那么中西医结合究竟是怎么来的呢?新中国成立以前,一些领袖人物主要是出于统一战线的考虑,从团结中西医这个角度来讲的。当时的“中西医结合”,主要是说中西医互相之间要有一个平等交往的局面,讲的是一个政治上的问题。 这个口号到后来尤其是建国初期有一个转变,从团结中西医人员转移到了中医西医在医术上互相学习。

 

现在很多人尤其一些对中国传统文化、传统科技比较重视的人士持批评意见,首先是因为结合是一个模糊概念。从词义学上来讲,它可以有多种解释,可以是联合、配合、混合,也可以是融合。含义不清,各方理解不同,造成了今天对于中西医结合有很多不同看法。现在一些权威人士也主张中西医融合,但思想界是不认可的,专门研究医学哲学的专家认为中医药和西医药的哲学基础完全不同。因为哲学基础不同,从而对生命健康疾病的本质认识,对疾病治疗和养生防病的技术路线就有了不同的选择。

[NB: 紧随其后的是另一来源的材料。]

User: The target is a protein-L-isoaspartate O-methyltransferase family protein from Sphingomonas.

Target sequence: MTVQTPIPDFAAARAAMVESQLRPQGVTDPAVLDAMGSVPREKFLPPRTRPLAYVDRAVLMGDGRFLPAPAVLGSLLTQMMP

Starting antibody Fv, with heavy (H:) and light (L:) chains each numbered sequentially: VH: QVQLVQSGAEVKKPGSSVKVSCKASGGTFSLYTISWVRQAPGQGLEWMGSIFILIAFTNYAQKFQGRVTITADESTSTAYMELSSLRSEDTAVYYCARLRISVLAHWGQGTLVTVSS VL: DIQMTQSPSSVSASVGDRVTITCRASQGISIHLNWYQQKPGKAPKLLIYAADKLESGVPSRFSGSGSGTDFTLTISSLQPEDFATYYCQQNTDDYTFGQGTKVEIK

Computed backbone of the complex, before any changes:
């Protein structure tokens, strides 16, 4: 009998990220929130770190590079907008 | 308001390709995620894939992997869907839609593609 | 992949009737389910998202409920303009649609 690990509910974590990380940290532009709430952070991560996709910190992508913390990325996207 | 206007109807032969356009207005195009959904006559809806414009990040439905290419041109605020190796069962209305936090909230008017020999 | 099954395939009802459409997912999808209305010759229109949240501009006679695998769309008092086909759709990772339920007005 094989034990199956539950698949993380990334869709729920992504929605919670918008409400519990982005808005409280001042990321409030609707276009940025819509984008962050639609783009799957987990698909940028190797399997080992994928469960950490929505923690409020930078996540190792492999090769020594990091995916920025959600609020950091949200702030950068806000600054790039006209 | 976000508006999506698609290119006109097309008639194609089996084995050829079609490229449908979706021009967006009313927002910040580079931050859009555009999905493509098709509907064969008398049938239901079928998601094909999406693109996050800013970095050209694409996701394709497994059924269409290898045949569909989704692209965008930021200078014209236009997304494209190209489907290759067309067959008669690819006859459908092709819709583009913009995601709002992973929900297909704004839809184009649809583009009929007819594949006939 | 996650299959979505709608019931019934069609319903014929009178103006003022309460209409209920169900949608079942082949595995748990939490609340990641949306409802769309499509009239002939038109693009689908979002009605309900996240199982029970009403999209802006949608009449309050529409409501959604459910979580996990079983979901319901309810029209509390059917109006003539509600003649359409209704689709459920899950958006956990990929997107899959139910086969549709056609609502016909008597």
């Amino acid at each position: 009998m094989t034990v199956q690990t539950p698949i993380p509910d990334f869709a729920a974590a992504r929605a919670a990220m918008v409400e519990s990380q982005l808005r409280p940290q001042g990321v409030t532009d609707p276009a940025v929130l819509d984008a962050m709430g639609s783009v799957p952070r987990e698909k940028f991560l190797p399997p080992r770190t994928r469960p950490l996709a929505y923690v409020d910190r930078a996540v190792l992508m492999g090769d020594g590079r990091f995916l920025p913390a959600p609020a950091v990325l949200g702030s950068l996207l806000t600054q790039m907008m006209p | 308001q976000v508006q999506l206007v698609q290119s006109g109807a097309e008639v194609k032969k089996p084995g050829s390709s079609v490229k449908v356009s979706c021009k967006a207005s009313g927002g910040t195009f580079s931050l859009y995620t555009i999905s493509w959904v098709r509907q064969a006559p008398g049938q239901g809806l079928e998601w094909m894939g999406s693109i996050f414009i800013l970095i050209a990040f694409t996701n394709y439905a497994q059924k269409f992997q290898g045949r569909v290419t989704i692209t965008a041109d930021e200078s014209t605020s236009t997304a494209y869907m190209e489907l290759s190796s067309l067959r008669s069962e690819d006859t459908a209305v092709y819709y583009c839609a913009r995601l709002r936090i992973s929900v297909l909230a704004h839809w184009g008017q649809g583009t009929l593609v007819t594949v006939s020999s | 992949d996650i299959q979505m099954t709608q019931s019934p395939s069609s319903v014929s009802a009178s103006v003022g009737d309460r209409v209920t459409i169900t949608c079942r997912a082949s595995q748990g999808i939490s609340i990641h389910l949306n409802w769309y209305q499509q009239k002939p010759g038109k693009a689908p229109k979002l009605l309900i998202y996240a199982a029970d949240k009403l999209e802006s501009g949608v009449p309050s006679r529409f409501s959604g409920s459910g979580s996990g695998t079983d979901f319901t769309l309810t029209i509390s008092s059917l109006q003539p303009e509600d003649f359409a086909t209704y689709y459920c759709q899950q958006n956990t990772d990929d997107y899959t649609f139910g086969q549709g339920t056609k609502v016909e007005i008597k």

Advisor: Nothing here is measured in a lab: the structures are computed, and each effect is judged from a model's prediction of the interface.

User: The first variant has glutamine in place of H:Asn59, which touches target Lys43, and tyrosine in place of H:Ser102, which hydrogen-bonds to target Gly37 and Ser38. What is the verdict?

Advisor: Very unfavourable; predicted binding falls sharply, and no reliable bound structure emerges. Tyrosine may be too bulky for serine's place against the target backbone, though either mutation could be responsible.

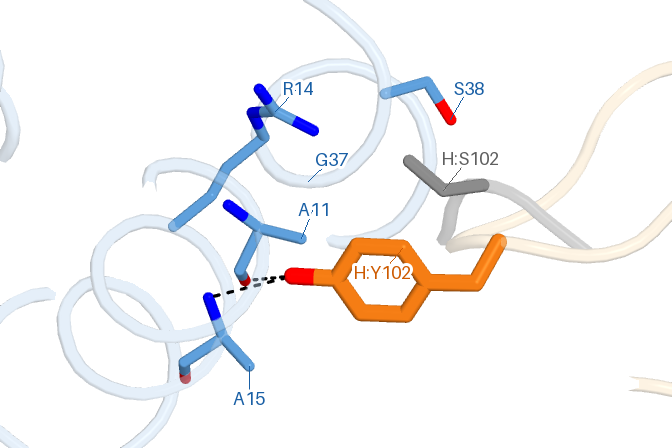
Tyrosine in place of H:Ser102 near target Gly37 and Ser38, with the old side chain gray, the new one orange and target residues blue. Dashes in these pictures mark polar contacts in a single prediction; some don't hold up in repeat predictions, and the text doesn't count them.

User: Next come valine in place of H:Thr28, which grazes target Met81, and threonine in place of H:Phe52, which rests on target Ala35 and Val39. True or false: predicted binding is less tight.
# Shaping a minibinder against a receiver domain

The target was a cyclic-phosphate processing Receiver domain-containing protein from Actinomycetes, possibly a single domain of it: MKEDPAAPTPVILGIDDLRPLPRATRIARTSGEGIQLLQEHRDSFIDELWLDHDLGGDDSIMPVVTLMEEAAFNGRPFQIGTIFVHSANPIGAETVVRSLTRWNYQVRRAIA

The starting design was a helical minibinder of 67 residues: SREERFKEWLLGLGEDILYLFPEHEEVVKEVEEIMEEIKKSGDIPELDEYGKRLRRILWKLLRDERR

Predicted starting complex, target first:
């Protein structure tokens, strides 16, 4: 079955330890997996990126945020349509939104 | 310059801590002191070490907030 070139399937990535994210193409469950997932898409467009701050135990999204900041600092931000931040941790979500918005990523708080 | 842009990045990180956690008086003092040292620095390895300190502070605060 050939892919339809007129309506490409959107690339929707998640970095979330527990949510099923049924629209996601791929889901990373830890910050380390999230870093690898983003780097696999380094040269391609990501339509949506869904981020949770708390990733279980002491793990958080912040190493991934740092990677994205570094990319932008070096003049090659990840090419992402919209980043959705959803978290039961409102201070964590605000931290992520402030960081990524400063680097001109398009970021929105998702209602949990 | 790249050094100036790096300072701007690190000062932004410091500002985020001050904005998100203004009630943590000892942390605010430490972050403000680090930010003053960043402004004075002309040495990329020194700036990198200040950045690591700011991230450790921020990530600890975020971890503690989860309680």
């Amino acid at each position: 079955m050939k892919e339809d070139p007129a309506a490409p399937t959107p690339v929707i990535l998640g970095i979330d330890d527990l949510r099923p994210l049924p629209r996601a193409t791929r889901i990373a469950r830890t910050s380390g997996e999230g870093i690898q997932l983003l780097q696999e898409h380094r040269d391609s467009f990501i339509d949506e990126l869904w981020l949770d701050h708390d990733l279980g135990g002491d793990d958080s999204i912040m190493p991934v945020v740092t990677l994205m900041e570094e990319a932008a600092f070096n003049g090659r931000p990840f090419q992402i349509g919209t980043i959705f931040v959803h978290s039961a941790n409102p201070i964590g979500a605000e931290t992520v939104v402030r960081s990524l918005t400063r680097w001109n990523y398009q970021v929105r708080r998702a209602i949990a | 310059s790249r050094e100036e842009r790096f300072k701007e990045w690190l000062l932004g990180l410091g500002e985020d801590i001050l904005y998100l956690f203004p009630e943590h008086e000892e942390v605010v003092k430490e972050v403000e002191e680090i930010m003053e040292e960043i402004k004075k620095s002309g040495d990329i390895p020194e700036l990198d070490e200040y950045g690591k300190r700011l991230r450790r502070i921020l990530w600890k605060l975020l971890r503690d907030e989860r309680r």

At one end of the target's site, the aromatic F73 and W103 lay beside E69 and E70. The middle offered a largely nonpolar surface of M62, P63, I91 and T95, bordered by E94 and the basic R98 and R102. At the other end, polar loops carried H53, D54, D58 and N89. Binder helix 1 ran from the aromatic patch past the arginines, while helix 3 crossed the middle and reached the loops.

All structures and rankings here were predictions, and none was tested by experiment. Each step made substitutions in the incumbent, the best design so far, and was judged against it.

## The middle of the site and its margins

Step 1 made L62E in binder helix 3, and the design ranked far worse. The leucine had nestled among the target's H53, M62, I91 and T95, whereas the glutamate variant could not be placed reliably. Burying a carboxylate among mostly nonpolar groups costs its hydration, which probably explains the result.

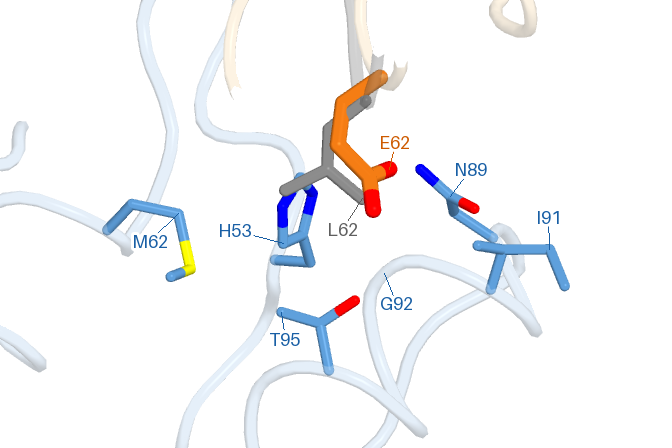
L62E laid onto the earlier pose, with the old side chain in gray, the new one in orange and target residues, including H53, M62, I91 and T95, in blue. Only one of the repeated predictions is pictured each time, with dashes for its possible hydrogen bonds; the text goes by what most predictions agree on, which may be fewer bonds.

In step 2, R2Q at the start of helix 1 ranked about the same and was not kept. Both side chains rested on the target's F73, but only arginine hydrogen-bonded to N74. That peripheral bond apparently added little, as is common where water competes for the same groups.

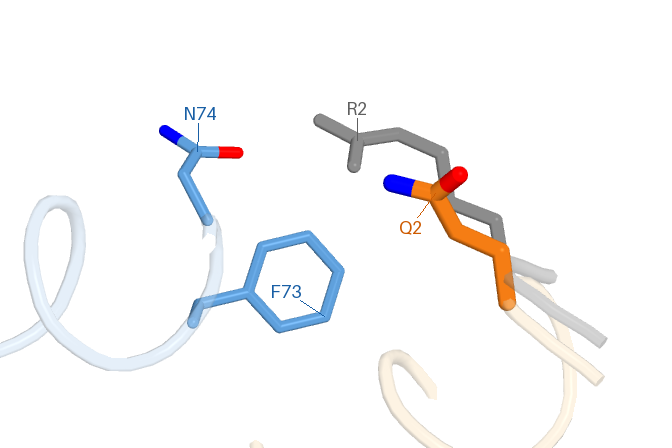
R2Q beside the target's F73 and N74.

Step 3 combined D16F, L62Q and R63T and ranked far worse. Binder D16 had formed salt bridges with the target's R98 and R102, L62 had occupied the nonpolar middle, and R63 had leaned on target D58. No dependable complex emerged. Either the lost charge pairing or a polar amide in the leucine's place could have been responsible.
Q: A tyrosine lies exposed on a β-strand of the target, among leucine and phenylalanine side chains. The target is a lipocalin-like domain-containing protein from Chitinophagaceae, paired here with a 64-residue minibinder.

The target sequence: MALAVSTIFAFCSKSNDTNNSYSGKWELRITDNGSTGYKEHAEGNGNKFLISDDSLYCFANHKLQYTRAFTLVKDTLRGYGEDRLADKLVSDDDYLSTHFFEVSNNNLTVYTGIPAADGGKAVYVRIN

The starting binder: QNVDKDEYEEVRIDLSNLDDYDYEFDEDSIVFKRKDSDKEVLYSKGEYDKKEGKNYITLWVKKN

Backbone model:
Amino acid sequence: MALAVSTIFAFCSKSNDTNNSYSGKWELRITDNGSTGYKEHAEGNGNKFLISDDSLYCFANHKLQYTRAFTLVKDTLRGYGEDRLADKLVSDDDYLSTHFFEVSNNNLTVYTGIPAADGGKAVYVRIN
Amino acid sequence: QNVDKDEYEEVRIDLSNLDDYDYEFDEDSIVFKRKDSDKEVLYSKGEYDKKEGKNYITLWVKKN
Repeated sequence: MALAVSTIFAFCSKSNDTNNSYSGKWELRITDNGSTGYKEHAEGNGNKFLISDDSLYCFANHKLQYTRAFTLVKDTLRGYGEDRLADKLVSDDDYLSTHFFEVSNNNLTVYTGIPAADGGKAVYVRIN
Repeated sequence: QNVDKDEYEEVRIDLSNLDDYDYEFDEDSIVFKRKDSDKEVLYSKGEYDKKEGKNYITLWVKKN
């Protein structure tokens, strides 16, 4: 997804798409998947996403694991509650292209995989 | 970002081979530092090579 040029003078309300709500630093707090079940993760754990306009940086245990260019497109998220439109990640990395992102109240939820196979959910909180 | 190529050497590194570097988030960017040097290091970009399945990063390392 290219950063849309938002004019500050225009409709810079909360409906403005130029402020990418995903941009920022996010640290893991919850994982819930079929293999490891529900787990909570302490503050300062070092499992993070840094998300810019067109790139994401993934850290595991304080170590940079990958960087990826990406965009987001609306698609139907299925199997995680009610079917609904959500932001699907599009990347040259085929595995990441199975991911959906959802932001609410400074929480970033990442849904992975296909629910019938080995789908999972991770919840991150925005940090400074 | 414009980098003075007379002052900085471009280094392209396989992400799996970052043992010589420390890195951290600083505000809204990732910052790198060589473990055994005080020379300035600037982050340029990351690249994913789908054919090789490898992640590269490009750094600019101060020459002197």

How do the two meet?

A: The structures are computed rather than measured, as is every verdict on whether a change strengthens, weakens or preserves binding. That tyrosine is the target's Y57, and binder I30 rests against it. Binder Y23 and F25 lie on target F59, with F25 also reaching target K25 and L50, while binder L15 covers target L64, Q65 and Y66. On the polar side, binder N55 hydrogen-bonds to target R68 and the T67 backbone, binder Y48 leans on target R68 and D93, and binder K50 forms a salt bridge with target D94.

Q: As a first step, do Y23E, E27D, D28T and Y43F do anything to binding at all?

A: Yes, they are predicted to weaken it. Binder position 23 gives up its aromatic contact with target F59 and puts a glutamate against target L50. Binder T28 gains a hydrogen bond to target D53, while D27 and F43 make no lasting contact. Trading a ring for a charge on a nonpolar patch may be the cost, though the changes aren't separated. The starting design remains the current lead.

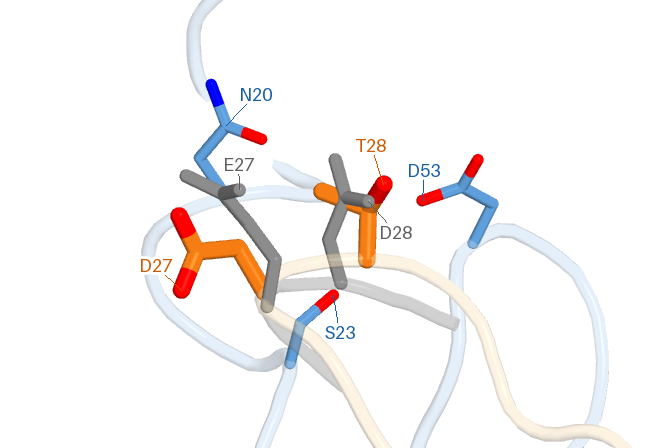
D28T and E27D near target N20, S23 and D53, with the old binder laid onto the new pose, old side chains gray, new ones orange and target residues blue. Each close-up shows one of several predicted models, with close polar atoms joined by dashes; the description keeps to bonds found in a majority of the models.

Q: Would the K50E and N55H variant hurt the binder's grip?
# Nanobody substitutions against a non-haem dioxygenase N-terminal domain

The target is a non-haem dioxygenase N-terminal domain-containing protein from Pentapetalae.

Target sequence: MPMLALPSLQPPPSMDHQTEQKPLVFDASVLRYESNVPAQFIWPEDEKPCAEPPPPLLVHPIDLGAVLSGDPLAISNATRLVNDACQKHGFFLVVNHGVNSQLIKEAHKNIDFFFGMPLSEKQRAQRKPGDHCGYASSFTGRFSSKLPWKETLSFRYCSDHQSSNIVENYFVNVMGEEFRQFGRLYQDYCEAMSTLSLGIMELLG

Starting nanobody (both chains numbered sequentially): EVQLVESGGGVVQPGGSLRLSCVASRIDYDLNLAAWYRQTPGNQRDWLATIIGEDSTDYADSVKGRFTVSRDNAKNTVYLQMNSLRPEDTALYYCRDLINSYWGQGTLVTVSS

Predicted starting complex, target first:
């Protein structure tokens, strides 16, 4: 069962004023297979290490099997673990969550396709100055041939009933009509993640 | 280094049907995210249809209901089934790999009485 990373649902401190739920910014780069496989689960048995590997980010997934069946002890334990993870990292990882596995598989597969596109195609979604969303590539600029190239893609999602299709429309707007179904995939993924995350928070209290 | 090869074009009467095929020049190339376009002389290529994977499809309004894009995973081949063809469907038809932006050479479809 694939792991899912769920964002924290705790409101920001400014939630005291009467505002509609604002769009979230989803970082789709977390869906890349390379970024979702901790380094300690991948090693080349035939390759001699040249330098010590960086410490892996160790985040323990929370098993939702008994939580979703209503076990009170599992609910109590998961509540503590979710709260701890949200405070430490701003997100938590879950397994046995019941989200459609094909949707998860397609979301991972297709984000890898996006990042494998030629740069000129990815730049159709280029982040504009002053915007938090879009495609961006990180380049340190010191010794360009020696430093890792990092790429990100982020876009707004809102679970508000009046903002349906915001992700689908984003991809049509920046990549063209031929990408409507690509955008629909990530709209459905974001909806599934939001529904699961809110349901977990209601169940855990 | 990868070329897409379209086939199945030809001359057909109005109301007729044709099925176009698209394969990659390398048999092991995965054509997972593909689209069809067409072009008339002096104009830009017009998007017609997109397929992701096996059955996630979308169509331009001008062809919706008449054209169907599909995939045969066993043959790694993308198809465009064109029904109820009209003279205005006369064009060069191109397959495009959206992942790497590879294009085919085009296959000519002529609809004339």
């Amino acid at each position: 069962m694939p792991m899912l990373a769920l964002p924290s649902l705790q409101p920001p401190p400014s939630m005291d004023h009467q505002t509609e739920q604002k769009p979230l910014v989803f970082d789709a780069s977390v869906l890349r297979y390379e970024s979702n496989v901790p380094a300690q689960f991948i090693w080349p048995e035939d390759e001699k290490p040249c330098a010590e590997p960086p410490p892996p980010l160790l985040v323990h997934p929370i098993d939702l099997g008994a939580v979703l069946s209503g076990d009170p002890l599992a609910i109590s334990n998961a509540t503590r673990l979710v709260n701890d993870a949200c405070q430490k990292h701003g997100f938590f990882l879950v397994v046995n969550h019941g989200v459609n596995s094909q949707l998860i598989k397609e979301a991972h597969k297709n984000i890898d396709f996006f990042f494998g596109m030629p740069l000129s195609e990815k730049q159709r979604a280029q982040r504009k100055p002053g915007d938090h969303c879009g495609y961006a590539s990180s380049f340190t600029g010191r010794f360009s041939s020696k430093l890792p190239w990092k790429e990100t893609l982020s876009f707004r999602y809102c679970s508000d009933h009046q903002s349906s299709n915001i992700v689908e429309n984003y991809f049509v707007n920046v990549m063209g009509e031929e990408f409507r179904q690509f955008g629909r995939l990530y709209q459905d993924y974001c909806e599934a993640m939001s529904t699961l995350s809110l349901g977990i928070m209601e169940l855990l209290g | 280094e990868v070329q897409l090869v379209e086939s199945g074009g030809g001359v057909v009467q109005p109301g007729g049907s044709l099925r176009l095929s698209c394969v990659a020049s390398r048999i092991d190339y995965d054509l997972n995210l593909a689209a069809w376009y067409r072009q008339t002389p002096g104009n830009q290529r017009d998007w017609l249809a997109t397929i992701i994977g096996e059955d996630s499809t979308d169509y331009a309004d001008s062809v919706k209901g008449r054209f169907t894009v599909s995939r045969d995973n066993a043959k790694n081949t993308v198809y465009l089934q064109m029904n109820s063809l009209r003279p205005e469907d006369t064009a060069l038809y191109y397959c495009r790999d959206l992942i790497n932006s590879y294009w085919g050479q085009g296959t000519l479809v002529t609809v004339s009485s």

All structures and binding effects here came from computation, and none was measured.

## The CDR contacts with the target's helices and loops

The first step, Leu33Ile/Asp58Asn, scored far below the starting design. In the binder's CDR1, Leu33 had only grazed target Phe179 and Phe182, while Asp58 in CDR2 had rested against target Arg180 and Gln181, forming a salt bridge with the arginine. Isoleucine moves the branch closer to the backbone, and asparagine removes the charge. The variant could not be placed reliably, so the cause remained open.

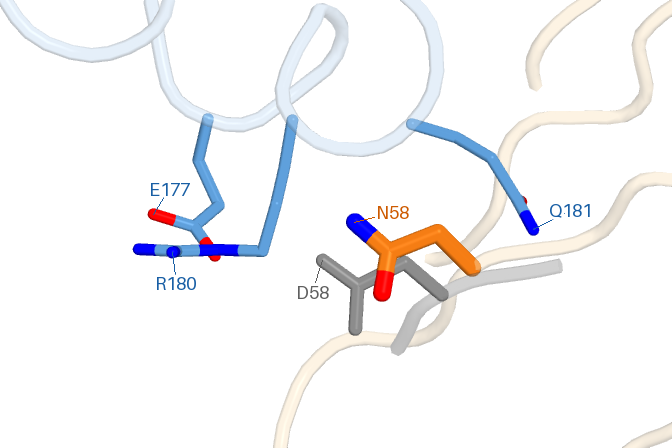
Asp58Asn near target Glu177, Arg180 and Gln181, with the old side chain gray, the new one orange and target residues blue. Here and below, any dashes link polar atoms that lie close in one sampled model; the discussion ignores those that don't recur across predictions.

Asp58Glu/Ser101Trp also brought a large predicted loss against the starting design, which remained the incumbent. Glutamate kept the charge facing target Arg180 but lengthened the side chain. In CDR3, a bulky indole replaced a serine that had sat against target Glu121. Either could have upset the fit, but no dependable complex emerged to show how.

包括世界卫生组织、美国FDA也认为这是两种医学体系,他们认为现代医学是对抗医学,而把传统医药尤其是中国和印度这样一些有悠久历史的传统医药,称之为整体医学,或者叫完整医学。所以说,思想界对融合也是反对的,从哲学上讲,一个是对抗,一个是调和,没有中间道路可走,不存在融合的可能性。

 

 

插图/坤坤

 

比较权威的医药界人士包括一些院士都在反思,从100年以前有人提出来中西汇通,到建国初期放弃中西汇通提出中西医结合的口号,直到现在,这个领域没有获得任何重大的理论成果。所谓的一些成果,多数都是在临床应用层面,就是方法技能的配合。所以,他们认为结合是走不通的,如果要强调结合的话,今后的方向也应该是理论融合,包括把中医药的天地人理论和现代医药的生物心理社会模式融合起来。我觉得这里面也有一个很大的问题,到底谁是体,谁是用。

 

《南风窗》:反映在临床、科研和教育模式上,“中西医结合”指导思想构成了怎样的中医医疗现实?

 

陈其广:近些年来的中西医结合之所以不成功,有一个重要原因,就是医药卫生服务一线的一些从业人员,并不是真正试图从思想理论、方法技能上去努力探索结合特别是融合的可能性,而是把中西医结合当成一个口号来掩饰医药界追求名利的实质。现在,国家的一些奖励制度、技术职称评定制度、科技成果认定制度都是偏向于用西医西药的思想和方法来做标准。这就是为什么搞中医药的人要费很大劲去做西医药的研究,中医药的硕士博士研究生要做分子生物学、基因组学的研究,以显示科研水平,这是制度上的一种引导。前不久还有中医药专家提出要搞转基因中药,中药讲的是温热寒凉,讲的是性和味,科学没有禁区,愿意试验转基因中药也未尝不可,但是从现实的角度来讲,生产出一个转基因中药放到中药材市场上去流通的时候,你相信会有人选择转基因中药吗?如果转基因中药改变了中药的性味,它还能不能作为中药来使用?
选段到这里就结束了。